Ibn Hazm, writing in 11th-century Muslim Spain, advanced the idea that Jews and Christians had altered the actual wording of the Torah and the Gospel. His arguments arose primarily in response to Christian theologians who were making strong use of the Bible in interreligious debate. Before Ibn Hazm, most Muslim scholars criticized interpretation rather than the text itself. His approach marked a turning point, shifting Islamic critique from meaning-level distortion to text-level corruption, and it gradually influenced later Muslim writers even though it was not the dominant view in earlier centuries.

By the time Ibn Hazm began advancing the idea of textual corruption in the 11th century (d. 1064), the biblical canon had been recognized for well over 600 years. The New Testament’s 27 books were formally affirmed in the late 4th century (AD 367–397), and the Old Testament canon had been functionally fixed even earlier—long before the time of Jesus. This means that when Ibn Hazm introduced the first major textual corruption thesis, the Bible had already existed in its recognized canonical form for centuries, unchallenged on textual grounds by Muslims. Even more significantly, the most widely used modern translations of the Bible are based on manuscripts that are hundreds of years older than Muhammad—including Greek, Hebrew, Syriac, and Latin texts from the 2nd–6th centuries.

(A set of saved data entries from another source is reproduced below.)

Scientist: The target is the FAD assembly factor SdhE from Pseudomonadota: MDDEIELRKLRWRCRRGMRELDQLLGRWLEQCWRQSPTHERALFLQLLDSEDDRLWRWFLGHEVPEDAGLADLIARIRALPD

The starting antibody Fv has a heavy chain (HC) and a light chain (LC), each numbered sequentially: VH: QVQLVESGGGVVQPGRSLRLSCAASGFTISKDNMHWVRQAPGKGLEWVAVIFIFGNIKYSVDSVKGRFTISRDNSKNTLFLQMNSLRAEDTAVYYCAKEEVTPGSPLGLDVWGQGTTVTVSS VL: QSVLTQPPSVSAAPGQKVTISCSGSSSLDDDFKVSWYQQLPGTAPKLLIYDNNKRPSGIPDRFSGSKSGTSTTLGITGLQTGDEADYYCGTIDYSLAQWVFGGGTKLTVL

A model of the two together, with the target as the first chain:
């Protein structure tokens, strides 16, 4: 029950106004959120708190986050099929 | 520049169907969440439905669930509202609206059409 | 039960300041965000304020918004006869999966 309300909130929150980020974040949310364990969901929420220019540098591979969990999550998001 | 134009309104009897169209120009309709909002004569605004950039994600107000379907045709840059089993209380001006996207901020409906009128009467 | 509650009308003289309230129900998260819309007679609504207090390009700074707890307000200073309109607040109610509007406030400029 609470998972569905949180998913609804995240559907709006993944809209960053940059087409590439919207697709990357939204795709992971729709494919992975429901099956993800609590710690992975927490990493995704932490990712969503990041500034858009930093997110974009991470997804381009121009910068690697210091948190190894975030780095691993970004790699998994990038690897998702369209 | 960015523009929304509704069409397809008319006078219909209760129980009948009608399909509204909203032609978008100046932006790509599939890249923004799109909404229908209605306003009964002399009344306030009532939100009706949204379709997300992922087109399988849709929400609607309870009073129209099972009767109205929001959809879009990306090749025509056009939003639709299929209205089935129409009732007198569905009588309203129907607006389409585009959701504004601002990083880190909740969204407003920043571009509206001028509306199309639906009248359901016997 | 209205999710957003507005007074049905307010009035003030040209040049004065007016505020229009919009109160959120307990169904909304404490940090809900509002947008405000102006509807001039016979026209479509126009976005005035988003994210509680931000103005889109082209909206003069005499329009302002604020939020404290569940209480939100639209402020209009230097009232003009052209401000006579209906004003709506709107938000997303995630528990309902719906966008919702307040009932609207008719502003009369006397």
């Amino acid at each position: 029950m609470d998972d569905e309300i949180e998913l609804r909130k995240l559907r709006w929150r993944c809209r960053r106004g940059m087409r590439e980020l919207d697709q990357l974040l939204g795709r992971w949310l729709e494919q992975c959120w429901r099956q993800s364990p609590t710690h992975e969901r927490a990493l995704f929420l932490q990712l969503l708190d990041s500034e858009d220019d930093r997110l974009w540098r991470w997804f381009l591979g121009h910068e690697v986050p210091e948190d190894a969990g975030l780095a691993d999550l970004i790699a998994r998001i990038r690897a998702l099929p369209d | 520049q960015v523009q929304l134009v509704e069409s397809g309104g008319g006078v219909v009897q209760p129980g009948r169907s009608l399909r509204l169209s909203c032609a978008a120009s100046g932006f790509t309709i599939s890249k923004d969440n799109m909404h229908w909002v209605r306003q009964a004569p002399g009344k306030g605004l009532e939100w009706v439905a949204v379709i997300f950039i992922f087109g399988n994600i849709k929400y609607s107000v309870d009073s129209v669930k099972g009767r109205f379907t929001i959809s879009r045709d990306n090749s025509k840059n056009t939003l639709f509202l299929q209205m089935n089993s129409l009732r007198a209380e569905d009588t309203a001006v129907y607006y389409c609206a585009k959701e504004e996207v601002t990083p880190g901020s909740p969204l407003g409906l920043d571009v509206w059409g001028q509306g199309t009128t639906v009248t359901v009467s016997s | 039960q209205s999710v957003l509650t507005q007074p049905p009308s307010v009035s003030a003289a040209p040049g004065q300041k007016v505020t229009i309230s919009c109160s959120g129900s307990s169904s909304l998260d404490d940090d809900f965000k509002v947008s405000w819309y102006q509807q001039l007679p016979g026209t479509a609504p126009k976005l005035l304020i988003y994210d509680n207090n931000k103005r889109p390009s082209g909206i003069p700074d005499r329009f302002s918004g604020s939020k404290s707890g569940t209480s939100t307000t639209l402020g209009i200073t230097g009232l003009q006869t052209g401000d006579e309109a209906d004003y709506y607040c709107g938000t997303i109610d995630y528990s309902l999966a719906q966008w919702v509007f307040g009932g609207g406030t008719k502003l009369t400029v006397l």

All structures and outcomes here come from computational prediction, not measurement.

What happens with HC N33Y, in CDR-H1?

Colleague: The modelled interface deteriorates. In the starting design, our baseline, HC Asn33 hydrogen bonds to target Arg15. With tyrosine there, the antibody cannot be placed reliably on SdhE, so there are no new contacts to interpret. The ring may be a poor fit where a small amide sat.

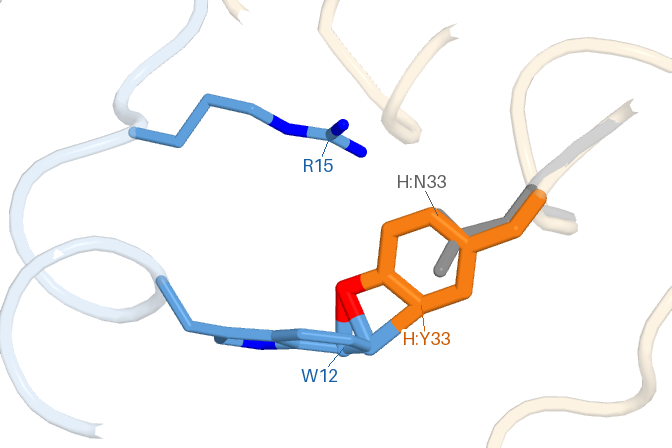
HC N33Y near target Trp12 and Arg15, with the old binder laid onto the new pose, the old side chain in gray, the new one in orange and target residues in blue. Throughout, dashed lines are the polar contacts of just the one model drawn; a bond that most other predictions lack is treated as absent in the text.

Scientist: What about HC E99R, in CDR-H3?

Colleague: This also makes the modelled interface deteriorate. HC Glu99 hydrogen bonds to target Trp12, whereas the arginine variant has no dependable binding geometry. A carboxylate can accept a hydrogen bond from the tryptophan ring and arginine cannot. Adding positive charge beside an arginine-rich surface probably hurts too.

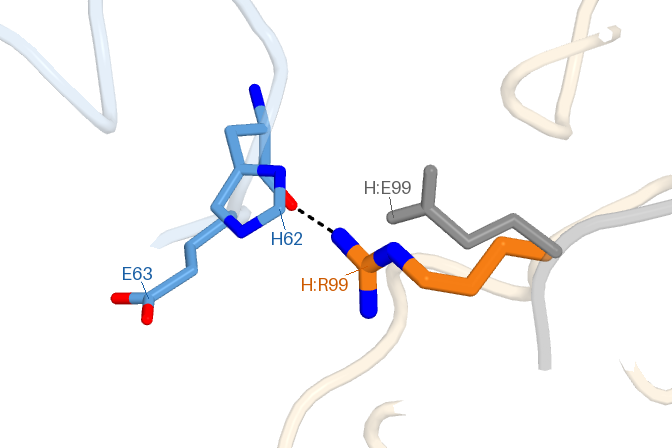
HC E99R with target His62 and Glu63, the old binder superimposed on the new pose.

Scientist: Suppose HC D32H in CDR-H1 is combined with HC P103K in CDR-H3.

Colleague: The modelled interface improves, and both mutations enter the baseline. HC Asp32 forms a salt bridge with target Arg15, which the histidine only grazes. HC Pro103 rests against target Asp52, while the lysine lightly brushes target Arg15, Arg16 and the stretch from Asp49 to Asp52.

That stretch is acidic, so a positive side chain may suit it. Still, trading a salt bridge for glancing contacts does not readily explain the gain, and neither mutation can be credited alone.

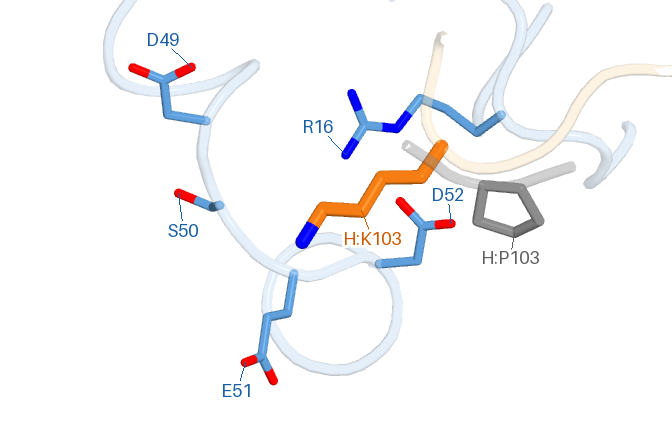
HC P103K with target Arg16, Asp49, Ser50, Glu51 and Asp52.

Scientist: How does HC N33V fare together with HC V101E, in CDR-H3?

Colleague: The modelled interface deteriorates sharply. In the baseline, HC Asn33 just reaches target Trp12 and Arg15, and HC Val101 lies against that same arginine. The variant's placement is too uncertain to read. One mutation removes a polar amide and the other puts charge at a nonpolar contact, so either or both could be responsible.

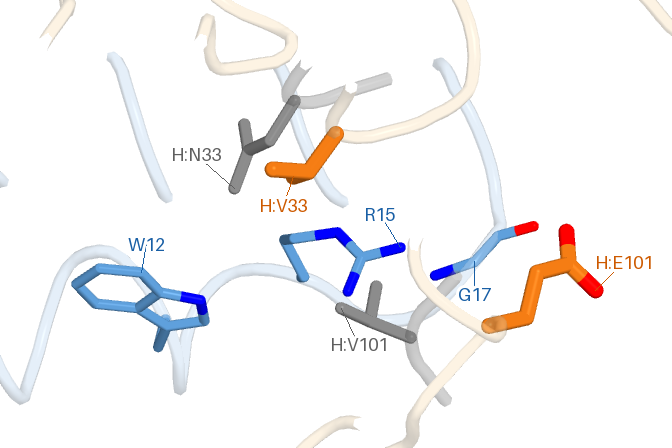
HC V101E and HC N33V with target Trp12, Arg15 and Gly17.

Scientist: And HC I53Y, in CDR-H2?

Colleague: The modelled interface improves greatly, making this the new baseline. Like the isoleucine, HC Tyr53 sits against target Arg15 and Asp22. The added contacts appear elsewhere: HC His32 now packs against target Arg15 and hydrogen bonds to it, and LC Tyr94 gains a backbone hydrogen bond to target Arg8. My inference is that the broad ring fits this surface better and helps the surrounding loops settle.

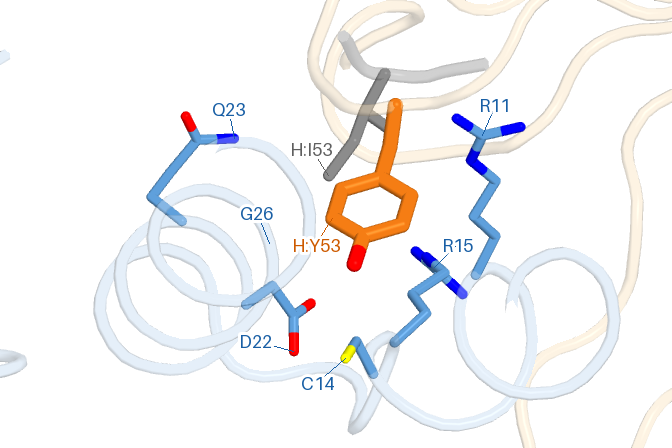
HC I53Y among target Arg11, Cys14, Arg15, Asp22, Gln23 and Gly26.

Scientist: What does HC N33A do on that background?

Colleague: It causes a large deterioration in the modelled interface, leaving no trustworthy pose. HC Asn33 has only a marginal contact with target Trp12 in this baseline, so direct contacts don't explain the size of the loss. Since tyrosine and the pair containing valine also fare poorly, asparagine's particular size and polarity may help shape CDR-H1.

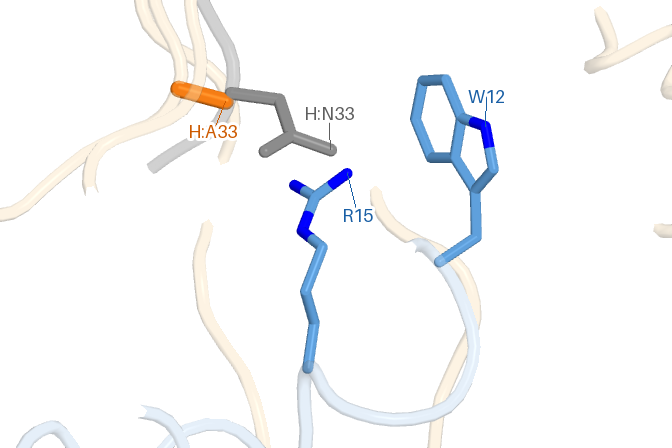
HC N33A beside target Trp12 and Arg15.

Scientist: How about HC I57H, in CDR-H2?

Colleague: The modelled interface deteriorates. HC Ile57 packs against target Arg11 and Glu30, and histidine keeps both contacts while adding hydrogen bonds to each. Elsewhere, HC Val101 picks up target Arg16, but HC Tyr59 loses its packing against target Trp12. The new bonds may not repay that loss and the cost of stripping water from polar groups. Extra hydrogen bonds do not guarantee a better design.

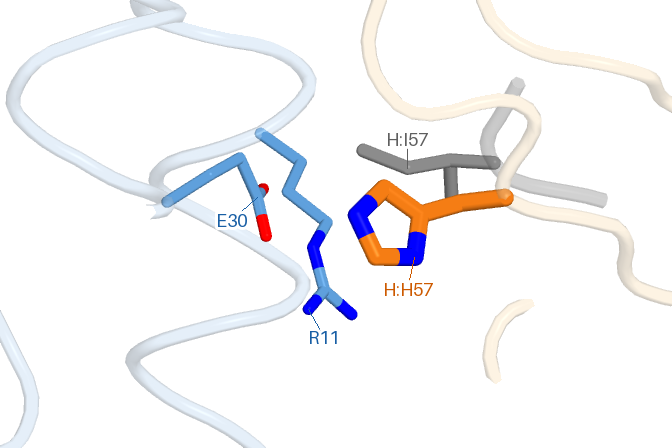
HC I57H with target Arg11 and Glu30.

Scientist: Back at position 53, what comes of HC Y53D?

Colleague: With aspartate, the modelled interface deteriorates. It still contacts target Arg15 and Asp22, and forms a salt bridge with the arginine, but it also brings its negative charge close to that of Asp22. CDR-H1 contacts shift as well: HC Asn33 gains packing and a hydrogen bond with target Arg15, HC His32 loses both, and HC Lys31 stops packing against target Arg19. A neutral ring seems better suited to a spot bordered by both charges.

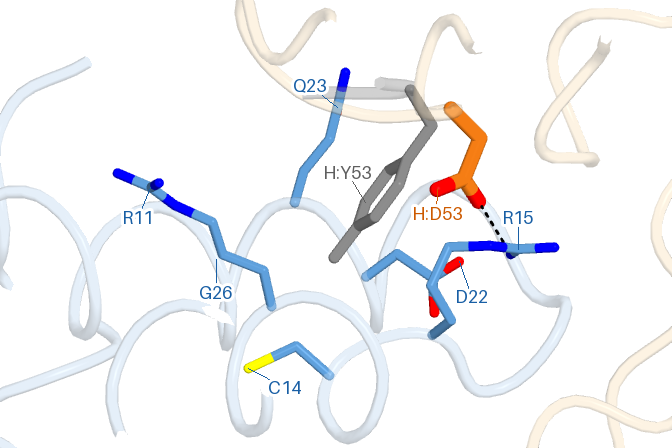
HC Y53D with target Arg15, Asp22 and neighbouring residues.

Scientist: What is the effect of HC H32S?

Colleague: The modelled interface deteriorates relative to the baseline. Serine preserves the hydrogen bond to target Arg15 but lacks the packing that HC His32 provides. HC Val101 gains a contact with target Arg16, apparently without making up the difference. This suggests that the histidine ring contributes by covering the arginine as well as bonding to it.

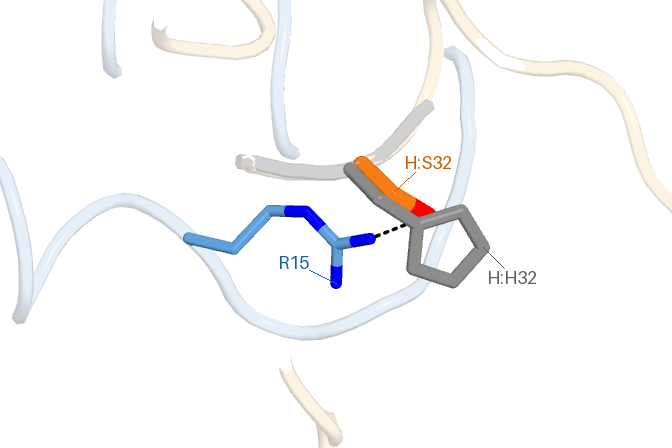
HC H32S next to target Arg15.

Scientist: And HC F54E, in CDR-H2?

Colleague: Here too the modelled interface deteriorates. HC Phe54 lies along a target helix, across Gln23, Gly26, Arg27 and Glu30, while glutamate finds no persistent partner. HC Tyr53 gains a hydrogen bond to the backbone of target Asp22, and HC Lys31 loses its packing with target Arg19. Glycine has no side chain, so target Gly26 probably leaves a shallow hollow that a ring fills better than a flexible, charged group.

In other words, the Scriptures that Muhammad affirmed as “guidance and light” (Surah 5:44, 5:46) are the very same Scriptures modern textual scholarship uses today. The timeline itself shows that the notion of widespread textual corruption arrived far too late to be historically credible.

Challenge Question: If the Torah and Gospel were truly revealed by God and described as “guidance and light,” then on what basis could they later become corrupt without the Quran ever mentioning such an event?